**Data entries**
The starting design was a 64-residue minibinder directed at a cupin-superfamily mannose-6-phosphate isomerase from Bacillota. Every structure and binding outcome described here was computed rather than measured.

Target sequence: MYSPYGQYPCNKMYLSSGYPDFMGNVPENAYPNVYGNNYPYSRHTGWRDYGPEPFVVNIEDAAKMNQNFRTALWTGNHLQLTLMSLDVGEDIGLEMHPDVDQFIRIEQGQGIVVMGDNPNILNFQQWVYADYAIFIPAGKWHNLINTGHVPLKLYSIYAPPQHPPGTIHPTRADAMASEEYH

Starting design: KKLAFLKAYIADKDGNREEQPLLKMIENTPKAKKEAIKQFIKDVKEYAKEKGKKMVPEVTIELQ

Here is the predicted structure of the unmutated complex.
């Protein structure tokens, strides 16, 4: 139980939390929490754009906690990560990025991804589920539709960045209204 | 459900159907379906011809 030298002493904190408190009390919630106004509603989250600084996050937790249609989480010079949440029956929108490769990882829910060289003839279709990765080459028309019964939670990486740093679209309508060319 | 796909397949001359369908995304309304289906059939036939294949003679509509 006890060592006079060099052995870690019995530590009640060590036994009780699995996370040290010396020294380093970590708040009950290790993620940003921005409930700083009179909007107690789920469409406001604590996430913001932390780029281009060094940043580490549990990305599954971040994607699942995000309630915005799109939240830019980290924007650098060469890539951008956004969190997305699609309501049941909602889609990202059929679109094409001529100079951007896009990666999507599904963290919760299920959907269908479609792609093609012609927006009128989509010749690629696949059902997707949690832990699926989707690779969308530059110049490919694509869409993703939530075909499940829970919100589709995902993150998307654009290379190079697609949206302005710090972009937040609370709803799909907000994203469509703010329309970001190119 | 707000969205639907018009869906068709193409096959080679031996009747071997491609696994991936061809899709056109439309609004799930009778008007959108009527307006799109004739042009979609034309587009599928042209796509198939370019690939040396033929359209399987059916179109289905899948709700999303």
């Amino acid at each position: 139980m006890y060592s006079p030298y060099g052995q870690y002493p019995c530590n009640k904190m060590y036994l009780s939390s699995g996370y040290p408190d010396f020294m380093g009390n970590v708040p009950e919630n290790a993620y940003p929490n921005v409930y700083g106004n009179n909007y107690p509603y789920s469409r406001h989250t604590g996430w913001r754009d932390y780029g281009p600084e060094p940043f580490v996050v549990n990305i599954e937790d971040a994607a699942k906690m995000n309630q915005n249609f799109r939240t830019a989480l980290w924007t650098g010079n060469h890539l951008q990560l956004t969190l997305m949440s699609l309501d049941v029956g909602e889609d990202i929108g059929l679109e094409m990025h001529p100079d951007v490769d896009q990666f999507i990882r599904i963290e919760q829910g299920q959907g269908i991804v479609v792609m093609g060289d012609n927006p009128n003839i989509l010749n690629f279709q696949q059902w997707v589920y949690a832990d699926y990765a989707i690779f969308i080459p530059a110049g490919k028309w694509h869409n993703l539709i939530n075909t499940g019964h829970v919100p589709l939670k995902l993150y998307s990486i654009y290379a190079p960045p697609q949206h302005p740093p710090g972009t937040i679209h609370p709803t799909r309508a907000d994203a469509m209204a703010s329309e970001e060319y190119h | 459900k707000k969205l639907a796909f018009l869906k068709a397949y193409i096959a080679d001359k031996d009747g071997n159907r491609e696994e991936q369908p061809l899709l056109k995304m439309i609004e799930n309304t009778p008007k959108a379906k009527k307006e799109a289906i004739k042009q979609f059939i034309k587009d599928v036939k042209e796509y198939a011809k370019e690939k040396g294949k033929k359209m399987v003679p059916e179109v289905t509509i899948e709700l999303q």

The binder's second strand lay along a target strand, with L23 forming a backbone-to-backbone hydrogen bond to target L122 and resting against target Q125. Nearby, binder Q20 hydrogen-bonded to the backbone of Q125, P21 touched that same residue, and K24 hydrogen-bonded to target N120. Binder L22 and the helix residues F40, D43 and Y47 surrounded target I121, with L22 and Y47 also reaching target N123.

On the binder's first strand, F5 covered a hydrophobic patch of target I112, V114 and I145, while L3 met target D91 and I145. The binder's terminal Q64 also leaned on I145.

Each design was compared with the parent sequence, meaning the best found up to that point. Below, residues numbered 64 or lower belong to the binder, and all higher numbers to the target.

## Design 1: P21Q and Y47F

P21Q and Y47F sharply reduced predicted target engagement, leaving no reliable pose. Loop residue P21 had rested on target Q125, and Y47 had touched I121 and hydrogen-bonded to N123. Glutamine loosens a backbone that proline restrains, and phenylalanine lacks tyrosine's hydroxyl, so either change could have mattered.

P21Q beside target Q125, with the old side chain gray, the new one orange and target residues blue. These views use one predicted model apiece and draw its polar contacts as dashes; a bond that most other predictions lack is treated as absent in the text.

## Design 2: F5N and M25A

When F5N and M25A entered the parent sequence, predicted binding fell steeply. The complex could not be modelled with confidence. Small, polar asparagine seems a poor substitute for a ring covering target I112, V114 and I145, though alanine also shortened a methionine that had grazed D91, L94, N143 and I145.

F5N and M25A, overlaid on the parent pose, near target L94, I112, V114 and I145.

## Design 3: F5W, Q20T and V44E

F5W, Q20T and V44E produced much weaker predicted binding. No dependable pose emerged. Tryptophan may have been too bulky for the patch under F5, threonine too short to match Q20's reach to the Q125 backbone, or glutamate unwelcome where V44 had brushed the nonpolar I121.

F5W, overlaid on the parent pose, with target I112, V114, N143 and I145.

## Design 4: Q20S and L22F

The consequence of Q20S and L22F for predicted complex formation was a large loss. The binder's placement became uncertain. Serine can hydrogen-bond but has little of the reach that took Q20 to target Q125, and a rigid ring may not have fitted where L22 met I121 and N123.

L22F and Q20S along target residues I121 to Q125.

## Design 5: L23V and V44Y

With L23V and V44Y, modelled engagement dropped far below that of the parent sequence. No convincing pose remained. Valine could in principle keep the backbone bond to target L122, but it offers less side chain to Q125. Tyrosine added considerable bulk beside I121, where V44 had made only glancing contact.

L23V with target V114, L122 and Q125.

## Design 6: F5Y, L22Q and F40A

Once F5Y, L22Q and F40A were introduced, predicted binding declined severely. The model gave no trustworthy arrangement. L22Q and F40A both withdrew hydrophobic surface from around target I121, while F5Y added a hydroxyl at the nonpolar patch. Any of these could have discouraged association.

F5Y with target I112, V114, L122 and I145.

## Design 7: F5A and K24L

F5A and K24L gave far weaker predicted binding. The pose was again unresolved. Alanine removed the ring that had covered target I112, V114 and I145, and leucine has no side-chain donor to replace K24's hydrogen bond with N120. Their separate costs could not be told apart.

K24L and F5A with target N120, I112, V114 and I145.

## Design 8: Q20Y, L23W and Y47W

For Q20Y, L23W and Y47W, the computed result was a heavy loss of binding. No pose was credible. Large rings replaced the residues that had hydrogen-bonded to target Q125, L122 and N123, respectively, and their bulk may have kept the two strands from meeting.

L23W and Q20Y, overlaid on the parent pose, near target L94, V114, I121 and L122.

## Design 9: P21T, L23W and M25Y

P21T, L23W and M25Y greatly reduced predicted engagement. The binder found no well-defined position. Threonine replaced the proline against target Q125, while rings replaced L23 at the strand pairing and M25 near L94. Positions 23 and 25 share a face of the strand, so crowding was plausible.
...
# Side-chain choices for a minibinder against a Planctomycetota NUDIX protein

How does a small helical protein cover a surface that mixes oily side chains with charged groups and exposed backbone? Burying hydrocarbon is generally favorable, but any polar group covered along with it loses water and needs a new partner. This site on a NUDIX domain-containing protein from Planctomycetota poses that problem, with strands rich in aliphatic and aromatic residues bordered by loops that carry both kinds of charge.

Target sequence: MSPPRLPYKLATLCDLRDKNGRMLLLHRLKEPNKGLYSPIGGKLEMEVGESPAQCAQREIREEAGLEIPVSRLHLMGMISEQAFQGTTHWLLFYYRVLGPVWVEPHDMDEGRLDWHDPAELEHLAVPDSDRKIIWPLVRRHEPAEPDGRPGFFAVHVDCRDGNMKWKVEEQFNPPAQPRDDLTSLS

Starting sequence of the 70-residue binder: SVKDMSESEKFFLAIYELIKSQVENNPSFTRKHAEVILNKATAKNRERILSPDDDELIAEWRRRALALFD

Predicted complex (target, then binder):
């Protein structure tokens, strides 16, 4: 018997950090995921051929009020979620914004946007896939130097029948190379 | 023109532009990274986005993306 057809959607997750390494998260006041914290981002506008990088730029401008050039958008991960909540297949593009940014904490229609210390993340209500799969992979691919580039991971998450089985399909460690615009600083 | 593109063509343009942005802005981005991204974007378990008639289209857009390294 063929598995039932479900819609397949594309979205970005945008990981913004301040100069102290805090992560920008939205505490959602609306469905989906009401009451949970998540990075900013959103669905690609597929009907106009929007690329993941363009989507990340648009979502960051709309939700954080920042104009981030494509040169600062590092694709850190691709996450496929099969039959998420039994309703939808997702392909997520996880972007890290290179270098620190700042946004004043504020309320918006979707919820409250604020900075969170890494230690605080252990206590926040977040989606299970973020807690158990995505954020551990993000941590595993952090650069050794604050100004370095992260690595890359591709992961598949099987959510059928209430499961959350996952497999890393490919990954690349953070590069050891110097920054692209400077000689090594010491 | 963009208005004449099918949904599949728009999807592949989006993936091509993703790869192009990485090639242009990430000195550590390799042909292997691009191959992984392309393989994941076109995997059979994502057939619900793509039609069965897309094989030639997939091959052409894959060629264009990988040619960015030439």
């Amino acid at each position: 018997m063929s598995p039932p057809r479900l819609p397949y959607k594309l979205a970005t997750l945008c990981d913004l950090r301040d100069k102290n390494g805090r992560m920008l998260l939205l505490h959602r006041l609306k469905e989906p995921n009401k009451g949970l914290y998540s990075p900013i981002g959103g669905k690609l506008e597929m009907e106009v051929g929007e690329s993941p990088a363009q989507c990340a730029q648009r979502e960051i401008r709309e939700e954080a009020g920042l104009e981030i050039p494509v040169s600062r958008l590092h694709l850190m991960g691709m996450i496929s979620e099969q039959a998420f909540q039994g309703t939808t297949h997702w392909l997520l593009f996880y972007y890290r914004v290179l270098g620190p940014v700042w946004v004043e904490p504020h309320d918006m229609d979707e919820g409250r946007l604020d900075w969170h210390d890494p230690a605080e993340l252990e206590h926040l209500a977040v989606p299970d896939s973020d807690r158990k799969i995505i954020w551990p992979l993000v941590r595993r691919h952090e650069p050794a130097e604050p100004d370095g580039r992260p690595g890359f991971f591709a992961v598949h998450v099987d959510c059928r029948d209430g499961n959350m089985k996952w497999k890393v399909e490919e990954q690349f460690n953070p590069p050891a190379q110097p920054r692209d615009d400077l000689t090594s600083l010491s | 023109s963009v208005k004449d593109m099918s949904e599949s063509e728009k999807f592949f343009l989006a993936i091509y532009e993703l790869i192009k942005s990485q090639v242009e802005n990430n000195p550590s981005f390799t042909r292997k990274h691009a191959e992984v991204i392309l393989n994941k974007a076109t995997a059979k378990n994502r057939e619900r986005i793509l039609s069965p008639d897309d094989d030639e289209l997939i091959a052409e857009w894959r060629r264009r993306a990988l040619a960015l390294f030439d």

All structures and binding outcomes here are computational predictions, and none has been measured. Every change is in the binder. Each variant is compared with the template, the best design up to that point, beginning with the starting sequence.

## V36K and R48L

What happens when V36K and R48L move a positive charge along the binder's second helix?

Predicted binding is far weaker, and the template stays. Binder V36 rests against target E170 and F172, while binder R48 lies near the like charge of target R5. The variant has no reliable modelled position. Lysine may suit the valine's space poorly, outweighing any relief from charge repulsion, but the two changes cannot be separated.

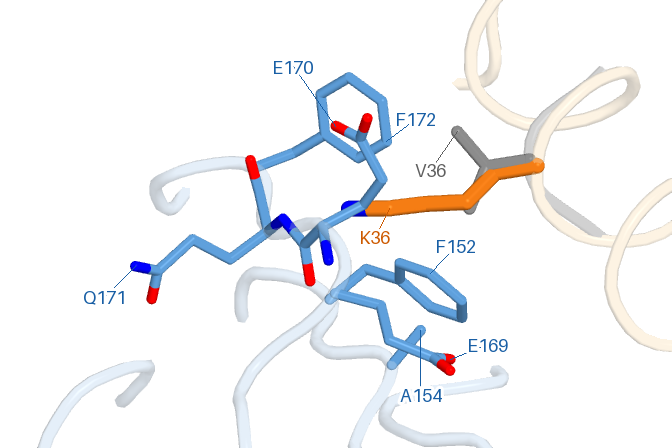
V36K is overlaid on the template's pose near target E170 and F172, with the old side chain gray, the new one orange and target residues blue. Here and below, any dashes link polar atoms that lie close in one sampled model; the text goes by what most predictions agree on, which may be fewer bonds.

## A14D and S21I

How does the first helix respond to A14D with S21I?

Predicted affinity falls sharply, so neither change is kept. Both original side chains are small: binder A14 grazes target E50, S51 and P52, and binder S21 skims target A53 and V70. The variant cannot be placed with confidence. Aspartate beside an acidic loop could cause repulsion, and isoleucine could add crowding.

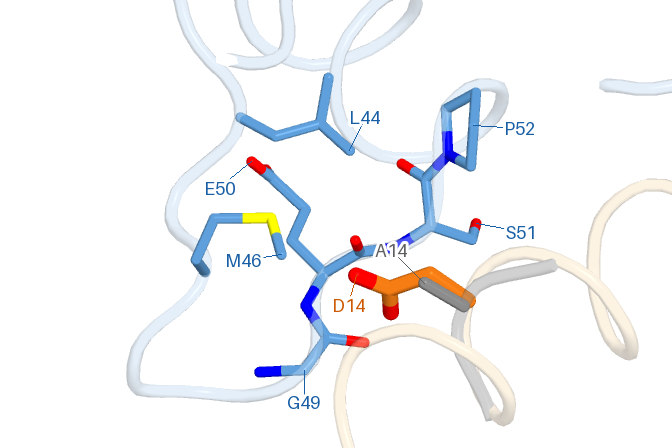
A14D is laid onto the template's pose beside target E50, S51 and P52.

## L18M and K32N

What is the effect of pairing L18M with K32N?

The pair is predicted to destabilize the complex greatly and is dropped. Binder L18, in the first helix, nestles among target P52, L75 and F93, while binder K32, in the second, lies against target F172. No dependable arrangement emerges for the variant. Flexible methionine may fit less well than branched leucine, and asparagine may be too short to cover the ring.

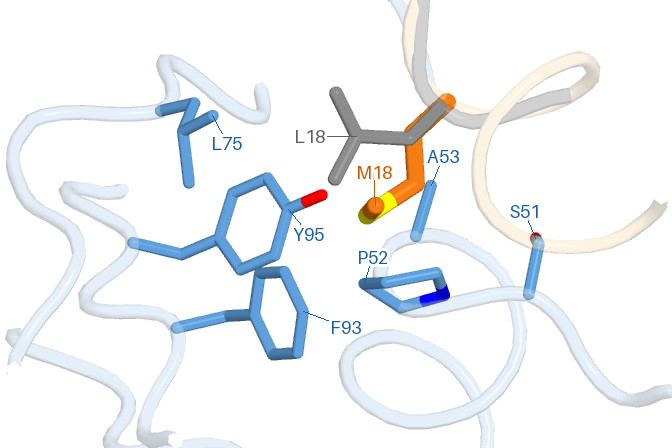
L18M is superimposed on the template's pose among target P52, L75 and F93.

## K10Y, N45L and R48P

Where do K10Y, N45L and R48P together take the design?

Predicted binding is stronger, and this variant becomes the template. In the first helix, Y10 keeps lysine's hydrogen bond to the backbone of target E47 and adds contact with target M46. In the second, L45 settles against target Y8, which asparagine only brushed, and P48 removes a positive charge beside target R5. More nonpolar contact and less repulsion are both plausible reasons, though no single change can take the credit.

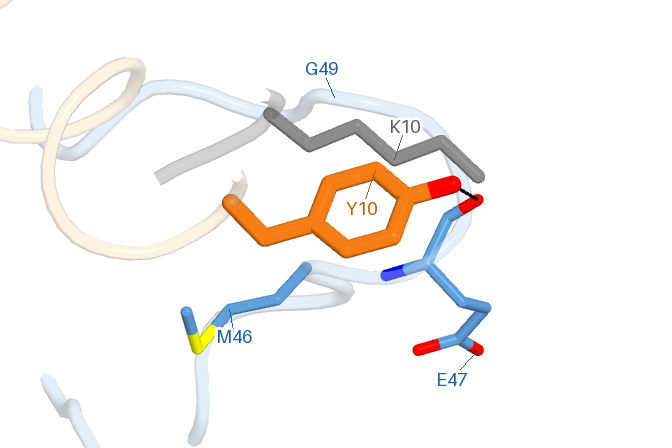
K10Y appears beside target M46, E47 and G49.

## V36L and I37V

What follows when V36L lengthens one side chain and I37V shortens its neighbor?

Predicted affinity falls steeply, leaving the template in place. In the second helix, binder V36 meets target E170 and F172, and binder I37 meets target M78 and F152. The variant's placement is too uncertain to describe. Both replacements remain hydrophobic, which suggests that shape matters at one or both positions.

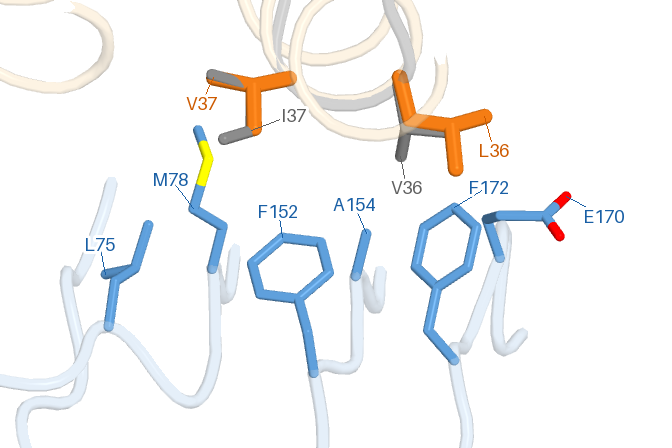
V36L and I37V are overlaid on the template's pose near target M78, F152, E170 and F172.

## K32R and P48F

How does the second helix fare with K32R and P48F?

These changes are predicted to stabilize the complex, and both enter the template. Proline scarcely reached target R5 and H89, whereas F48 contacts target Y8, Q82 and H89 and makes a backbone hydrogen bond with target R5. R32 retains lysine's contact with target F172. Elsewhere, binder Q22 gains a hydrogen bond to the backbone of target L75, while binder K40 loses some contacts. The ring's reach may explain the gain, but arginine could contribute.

**PROMPT**
The expected answer is one number: how many lines above contain "confidence".

**TASK SOLUTION**
2